* _REQUIRED ACTION_
Look through the data below and output, unchanged, every line from the one holding "The first variant, heavy" through the one holding "Heavy P99R, also", inclusive. Skip the pictures.

* _INPUT DATA_
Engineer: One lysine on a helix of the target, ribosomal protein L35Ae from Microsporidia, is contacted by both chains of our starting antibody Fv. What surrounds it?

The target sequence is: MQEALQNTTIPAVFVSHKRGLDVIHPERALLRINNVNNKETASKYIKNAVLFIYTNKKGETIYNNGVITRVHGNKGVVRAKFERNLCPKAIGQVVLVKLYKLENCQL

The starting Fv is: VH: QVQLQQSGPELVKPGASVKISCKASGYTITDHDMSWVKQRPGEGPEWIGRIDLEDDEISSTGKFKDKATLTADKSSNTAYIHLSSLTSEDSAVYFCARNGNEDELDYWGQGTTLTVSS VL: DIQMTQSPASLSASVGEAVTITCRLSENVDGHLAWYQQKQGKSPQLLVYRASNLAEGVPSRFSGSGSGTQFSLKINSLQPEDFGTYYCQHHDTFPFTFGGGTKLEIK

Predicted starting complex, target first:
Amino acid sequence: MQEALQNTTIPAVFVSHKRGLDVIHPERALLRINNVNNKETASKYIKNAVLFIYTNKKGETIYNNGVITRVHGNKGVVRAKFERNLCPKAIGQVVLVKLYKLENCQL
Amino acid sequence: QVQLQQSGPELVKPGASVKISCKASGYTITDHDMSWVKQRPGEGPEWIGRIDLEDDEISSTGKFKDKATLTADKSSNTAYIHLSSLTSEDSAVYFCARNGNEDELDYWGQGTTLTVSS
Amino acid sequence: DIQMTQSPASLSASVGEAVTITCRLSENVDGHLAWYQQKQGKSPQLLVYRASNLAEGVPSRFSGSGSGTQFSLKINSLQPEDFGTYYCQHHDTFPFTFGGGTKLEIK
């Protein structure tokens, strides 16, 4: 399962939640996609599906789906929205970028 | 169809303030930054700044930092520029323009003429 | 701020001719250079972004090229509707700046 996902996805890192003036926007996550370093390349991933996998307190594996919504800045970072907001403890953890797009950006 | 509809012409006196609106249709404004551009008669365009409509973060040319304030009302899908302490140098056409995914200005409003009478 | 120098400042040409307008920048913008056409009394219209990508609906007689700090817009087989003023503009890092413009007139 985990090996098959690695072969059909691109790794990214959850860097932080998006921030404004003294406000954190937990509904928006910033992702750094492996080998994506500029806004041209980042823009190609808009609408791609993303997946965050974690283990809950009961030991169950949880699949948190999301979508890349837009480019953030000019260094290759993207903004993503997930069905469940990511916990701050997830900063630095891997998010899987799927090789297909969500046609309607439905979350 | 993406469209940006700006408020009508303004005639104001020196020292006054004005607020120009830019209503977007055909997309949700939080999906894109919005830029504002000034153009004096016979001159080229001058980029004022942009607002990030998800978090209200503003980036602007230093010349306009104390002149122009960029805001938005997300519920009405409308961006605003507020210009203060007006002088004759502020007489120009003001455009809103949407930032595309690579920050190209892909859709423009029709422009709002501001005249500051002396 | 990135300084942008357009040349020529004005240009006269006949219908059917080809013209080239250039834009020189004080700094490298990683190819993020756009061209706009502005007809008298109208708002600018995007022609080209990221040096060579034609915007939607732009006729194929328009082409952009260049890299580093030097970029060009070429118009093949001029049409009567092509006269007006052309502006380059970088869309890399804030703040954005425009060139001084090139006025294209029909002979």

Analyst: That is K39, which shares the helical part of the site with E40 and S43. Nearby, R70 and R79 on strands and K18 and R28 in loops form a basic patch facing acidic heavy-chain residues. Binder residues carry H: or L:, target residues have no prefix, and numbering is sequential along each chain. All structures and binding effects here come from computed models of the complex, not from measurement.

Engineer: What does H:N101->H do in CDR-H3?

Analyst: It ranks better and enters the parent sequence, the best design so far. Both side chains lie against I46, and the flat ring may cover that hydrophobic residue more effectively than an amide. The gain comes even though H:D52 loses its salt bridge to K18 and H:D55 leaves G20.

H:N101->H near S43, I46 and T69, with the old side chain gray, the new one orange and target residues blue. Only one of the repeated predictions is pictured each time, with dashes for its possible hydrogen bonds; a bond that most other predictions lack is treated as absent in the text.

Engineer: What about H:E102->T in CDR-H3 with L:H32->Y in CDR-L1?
* * *
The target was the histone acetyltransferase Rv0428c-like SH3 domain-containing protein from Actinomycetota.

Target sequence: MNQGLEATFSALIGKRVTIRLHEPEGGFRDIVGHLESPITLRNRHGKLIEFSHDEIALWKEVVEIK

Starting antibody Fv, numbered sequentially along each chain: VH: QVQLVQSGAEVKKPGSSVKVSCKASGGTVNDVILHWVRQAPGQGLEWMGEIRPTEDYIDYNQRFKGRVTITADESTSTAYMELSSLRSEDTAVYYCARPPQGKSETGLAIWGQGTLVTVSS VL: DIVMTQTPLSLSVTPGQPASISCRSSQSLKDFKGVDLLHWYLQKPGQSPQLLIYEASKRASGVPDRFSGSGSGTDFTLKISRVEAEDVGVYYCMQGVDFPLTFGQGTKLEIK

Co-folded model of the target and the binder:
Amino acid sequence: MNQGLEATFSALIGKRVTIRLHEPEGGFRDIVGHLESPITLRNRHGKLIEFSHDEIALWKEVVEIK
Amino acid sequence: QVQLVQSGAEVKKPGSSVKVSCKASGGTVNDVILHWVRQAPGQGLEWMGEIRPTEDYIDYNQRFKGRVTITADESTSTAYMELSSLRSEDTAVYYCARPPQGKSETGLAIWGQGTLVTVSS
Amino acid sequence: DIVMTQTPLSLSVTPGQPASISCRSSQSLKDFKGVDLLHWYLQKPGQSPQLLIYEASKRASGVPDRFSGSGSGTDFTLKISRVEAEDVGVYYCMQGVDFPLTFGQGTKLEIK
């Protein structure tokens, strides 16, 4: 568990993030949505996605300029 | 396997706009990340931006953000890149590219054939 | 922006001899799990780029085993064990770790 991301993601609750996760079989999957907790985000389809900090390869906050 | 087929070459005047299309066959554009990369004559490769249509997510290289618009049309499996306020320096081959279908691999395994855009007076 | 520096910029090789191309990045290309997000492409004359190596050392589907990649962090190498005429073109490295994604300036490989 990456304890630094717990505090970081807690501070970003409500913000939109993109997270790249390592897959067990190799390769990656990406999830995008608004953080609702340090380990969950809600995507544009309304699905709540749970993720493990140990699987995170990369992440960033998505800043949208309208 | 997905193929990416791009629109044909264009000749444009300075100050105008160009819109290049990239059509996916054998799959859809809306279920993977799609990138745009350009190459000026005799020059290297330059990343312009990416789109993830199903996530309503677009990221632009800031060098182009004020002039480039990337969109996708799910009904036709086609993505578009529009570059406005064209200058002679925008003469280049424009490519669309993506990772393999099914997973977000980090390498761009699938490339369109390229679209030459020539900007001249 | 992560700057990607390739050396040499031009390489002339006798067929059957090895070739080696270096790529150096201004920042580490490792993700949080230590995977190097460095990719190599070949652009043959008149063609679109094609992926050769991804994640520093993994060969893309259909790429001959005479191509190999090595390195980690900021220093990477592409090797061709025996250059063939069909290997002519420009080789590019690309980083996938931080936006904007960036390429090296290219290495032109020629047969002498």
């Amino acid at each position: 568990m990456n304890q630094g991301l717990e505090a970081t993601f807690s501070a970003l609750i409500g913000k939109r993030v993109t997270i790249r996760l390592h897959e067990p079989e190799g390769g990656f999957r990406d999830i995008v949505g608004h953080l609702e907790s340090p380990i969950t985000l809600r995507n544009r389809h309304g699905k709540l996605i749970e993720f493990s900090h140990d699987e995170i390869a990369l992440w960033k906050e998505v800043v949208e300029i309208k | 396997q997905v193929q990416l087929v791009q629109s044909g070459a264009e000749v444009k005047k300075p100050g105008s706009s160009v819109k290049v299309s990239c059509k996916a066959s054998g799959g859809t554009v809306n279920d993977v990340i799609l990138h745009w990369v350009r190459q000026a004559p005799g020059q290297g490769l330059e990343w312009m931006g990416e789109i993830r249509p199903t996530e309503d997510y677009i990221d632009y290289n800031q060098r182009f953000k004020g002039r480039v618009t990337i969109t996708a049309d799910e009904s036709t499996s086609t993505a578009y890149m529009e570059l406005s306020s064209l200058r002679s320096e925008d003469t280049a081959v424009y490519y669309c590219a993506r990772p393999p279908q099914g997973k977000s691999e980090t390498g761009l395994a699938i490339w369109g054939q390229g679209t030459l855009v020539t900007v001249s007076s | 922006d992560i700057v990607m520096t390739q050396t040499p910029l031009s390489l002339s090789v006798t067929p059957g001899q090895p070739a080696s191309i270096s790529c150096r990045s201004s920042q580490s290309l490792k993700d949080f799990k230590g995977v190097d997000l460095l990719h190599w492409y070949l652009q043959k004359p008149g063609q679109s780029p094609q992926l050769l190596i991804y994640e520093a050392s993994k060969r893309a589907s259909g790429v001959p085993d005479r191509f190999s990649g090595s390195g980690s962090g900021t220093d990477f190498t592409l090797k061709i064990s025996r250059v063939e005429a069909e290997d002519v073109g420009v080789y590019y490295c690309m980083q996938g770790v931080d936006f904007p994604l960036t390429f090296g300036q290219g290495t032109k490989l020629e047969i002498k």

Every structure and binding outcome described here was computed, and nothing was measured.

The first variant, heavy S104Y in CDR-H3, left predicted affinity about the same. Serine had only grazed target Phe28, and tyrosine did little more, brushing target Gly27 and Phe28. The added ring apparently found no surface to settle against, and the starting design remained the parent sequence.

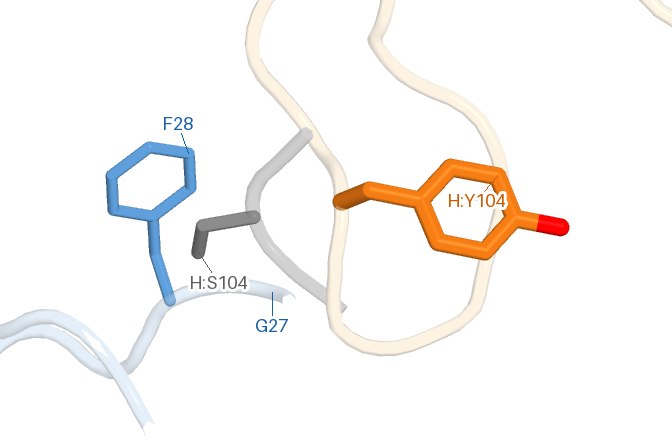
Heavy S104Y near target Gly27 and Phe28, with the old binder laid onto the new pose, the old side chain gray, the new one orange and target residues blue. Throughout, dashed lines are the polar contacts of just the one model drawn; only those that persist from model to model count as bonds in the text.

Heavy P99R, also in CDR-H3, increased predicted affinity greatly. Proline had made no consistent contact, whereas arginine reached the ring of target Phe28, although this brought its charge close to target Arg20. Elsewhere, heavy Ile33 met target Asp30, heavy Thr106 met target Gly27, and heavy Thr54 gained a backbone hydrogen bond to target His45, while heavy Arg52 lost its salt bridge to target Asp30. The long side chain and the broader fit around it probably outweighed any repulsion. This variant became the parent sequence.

* _RESPONSE TO THE TASK_
The first variant, heavy S104Y in CDR-H3, left predicted affinity about the same. Serine had only grazed target Phe28, and tyrosine did little more, brushing target Gly27 and Phe28. The added ring apparently found no surface to settle against, and the starting design remained the parent sequence.

Heavy S104Y near target Gly27 and Phe28, with the old binder laid onto the new pose, the old side chain gray, the new one orange and target residues blue. Throughout, dashed lines are the polar contacts of just the one model drawn; only those that persist from model to model count as bonds in the text.

Heavy P99R, also in CDR-H3, increased predicted affinity greatly. Proline had made no consistent contact, whereas arginine reached the ring of target Phe28, although this brought its charge close to target Arg20. Elsewhere, heavy Ile33 met target Asp30, heavy Thr106 met target Gly27, and heavy Thr54 gained a backbone hydrogen bond to target His45, while heavy Arg52 lost its salt bridge to target Asp30. The long side chain and the broader fit around it probably outweighed any repulsion. This variant became the parent sequence.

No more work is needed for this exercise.